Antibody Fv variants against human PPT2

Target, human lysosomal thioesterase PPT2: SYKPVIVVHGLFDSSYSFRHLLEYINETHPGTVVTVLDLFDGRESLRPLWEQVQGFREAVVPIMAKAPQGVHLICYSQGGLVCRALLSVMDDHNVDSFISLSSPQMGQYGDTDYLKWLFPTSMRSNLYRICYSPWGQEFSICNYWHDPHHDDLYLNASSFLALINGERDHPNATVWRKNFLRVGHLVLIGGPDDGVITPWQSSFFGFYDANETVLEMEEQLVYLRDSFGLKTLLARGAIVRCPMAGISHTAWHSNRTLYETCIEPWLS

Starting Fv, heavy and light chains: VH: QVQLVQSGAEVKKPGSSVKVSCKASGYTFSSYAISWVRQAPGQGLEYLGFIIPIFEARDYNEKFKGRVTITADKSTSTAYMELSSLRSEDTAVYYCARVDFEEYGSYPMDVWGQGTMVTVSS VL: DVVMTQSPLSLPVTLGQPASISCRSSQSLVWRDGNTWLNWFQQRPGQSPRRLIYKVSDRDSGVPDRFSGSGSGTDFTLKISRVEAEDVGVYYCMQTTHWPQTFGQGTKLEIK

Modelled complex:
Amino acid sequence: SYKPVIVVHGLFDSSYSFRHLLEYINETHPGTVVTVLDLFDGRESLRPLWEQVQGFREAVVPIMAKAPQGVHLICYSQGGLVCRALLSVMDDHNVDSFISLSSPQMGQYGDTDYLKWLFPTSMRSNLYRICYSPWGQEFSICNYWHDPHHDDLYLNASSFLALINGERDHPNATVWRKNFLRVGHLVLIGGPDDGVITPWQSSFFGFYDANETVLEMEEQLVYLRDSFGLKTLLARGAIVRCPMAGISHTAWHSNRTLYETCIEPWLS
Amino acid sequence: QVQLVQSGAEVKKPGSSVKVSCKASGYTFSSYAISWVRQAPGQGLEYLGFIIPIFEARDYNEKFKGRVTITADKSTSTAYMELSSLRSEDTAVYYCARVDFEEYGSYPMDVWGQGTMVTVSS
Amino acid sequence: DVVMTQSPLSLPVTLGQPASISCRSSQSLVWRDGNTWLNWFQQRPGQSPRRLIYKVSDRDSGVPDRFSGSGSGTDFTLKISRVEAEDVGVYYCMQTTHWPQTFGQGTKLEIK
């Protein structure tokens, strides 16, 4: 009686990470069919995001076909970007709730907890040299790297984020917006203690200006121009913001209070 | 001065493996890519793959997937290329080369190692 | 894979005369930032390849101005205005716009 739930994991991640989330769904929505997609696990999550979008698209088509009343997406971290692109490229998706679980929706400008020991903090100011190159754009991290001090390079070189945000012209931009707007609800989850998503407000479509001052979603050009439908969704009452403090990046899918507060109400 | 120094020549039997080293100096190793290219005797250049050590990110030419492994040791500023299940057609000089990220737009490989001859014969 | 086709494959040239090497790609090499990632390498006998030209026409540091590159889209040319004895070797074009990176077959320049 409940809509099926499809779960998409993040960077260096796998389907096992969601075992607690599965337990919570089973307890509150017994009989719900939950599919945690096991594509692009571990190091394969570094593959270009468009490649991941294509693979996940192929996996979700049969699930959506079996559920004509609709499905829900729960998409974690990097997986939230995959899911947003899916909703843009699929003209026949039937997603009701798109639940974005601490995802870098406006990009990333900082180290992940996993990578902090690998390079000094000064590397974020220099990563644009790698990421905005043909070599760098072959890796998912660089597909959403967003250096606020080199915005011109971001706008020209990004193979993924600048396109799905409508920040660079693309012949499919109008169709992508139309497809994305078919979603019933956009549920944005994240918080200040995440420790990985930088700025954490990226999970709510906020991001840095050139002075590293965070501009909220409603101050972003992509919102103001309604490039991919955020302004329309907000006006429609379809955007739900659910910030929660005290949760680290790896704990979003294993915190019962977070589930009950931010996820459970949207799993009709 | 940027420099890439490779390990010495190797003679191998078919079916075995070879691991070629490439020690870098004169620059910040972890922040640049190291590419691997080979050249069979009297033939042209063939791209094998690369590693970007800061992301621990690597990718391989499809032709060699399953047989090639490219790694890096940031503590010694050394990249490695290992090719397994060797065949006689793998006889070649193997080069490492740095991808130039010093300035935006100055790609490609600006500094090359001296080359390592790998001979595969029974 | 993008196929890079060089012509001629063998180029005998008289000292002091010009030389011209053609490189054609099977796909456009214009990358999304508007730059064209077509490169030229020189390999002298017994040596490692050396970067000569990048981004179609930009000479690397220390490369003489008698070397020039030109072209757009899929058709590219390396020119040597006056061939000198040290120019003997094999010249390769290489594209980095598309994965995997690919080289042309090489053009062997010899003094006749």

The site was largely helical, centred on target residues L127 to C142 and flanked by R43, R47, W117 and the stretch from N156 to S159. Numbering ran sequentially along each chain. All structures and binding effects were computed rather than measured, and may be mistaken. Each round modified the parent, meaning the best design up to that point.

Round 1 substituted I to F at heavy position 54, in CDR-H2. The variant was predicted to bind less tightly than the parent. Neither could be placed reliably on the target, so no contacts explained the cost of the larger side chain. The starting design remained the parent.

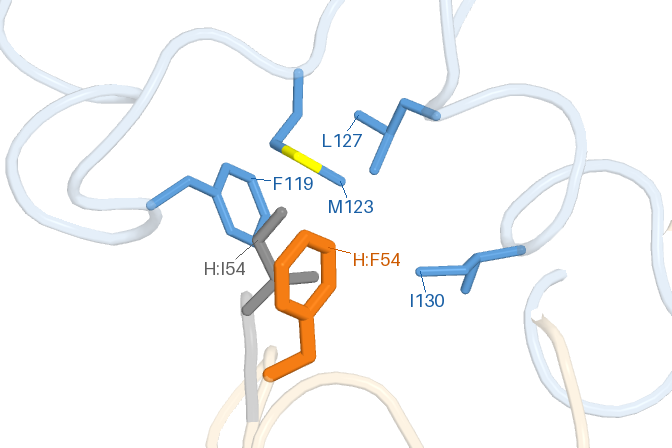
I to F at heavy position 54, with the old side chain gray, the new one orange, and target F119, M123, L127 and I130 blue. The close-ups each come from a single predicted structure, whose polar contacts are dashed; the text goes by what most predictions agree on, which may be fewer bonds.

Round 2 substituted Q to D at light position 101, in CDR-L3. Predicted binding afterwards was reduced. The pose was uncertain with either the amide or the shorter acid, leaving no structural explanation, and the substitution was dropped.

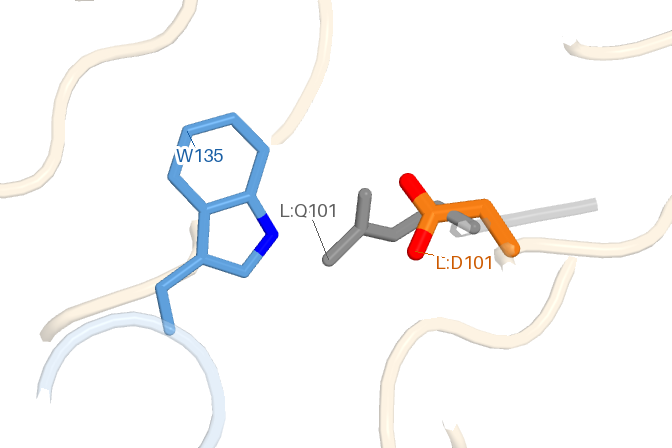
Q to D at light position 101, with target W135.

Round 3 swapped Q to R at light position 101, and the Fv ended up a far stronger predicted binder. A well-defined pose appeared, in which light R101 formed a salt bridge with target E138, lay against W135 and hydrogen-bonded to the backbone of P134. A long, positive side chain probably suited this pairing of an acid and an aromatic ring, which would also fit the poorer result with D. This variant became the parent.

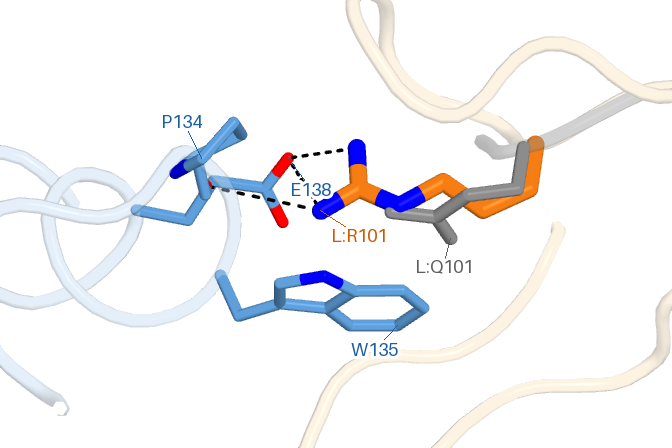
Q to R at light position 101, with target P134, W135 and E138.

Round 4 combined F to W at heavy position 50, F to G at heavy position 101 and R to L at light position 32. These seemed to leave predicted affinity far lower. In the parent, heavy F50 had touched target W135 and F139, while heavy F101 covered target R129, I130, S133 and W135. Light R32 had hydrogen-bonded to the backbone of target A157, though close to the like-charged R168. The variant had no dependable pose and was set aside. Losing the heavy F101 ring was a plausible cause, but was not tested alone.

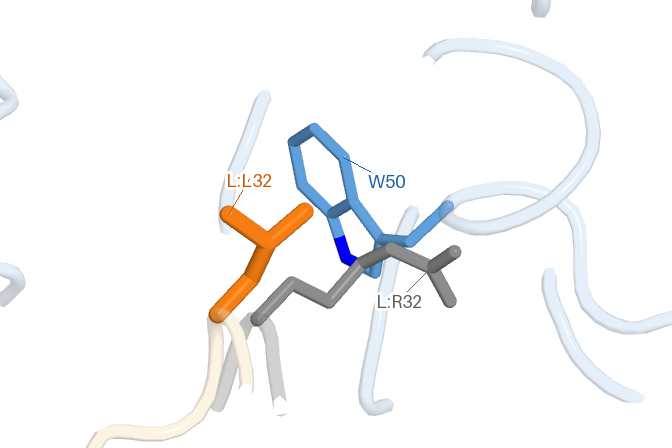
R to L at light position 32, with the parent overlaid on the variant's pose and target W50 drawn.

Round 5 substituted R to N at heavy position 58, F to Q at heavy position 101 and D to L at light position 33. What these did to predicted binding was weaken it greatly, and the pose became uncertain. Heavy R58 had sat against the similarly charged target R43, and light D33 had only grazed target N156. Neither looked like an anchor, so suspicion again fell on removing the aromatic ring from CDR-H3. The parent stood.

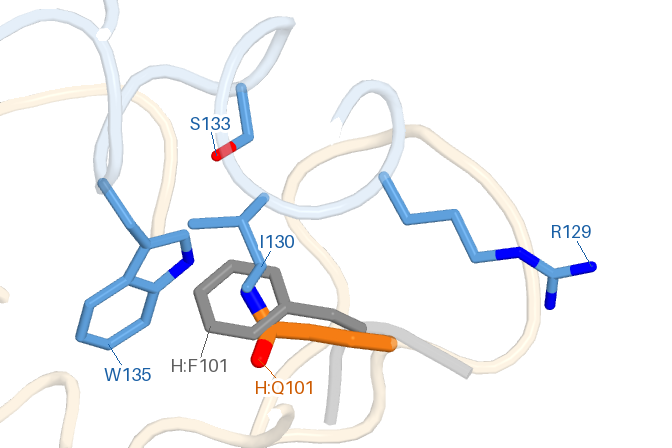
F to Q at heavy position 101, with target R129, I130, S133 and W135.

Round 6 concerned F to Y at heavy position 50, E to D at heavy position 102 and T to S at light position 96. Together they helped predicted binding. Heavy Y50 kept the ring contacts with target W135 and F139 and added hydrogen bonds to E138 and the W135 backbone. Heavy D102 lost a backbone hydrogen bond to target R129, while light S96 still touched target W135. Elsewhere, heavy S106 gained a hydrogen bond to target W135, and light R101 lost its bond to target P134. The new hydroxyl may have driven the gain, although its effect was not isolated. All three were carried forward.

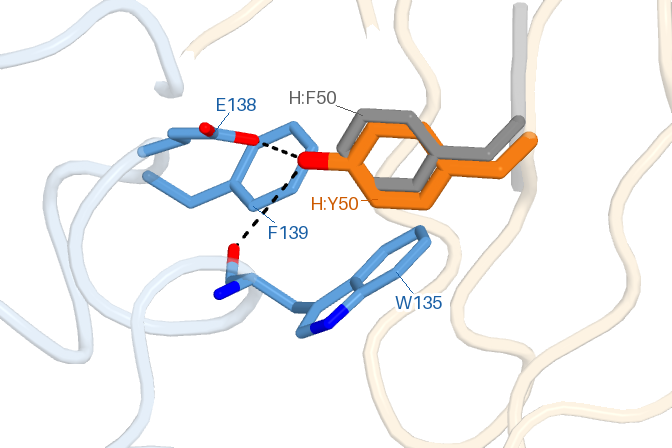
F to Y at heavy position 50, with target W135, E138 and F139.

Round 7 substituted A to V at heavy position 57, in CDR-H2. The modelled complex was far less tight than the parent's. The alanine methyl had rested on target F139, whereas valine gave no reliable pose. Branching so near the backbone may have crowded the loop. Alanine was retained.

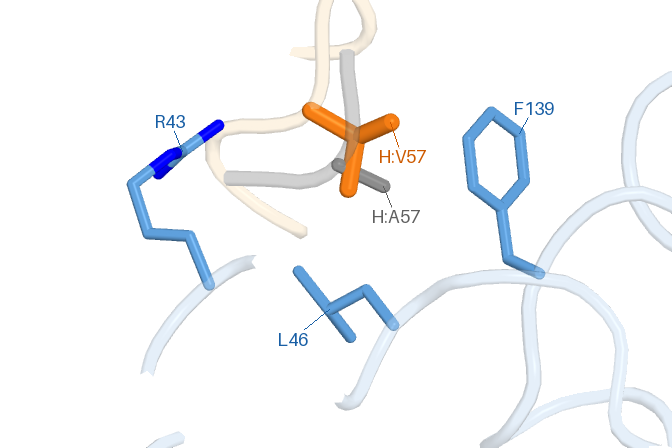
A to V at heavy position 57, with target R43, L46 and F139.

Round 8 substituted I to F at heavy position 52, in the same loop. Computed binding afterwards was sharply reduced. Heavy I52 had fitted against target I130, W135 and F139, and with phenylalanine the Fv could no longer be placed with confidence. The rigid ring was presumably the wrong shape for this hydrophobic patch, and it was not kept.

== Exercise directions ==
Scan the data above line by line. Please say how many lines hold the word "Amino", and give only that number.

== Task output ==
3